被路星河这么一说,好像他的确像是要对慕寻安图谋不轨一样。
这都什么跟什么?
他是多想不开对慕寻安图谋不轨?
池暮辞目光嫌弃地扫了一眼躺在沙发上睡得如同死猪一样的慕寻安。
慕寻安像是似有所感,翻了个身,眼睛都没睁一下,还迷迷糊糊地哼唧了一声,“乖宝宝,来给老子笑一个看看……”
池暮辞:“……”
池暮辞顺手就拿起旁边的抱枕砸在慕寻安脸上。
目光却是微笑地看向路星河,语气平和地反问,“嗯?你刚才说什么?你再说一遍?”
路星河:“……”
他竟然从他哥身上感受到了一缕杀气!
“你当哥的,少欺负小孩儿。”
沈晏遂直接挡在了路星河的身前,目光凉凉地睨向池暮辞。
池暮辞:“好一个十九岁的小孩儿。

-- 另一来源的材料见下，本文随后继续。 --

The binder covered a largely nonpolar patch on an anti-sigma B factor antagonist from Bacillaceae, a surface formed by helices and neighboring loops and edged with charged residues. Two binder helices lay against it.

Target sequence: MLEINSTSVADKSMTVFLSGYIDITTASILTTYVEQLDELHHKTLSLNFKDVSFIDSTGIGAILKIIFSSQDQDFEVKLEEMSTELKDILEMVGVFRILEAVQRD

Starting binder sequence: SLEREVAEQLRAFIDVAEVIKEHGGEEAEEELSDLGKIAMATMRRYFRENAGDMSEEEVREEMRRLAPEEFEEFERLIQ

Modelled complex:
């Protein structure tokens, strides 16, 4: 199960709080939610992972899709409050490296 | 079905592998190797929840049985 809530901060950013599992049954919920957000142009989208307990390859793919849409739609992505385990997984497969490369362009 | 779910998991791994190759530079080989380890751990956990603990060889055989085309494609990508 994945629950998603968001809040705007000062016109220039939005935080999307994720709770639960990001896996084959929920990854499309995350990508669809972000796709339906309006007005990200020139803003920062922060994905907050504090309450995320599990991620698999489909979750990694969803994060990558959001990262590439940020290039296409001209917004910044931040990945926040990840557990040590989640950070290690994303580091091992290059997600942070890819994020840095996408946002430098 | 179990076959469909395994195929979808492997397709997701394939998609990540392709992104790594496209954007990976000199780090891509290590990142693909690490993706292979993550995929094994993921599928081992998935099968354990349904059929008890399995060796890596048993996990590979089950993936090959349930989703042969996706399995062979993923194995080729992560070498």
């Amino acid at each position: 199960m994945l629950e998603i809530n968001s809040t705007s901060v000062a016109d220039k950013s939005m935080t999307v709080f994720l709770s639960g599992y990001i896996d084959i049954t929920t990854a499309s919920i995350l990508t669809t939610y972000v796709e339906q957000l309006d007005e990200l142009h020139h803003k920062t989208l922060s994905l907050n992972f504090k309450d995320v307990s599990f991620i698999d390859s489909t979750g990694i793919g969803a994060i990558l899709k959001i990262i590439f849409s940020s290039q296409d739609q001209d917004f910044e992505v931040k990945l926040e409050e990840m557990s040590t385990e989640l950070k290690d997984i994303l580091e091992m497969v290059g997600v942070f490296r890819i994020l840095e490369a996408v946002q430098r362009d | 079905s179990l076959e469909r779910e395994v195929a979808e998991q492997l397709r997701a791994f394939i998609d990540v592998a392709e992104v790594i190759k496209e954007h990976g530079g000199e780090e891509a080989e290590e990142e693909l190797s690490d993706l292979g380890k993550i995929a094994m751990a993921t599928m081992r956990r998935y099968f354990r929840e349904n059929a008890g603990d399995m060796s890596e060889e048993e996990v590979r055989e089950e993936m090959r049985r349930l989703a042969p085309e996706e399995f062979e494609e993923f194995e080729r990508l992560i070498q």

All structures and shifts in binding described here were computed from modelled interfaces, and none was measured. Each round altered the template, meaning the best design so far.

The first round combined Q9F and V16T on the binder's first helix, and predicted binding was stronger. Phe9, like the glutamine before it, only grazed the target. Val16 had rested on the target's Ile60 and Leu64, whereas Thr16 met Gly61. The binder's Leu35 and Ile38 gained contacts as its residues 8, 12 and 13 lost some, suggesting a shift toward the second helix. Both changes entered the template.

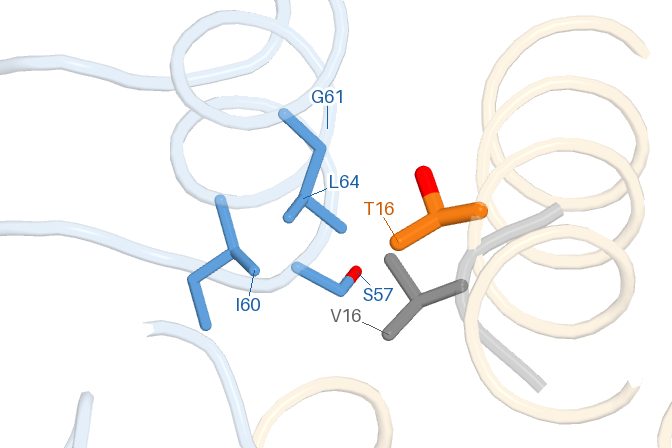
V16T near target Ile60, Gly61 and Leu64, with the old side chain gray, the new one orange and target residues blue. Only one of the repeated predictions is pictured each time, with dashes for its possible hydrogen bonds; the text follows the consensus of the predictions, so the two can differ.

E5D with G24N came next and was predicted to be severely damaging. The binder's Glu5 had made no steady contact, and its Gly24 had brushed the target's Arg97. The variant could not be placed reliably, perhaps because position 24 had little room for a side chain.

”
池暮辞只差在脸上写“巨婴竟然是我弟”了。
路星河站在沈晏遂身后,探出脑袋,对着池暮辞挑了挑眉,“哥,你这不能怪我啊,现在事实就是,人都醉成这样了。”
“他喝醉不关我的事,我就是受人之托给他送东西过去,去的时候他已经醉成这样了。”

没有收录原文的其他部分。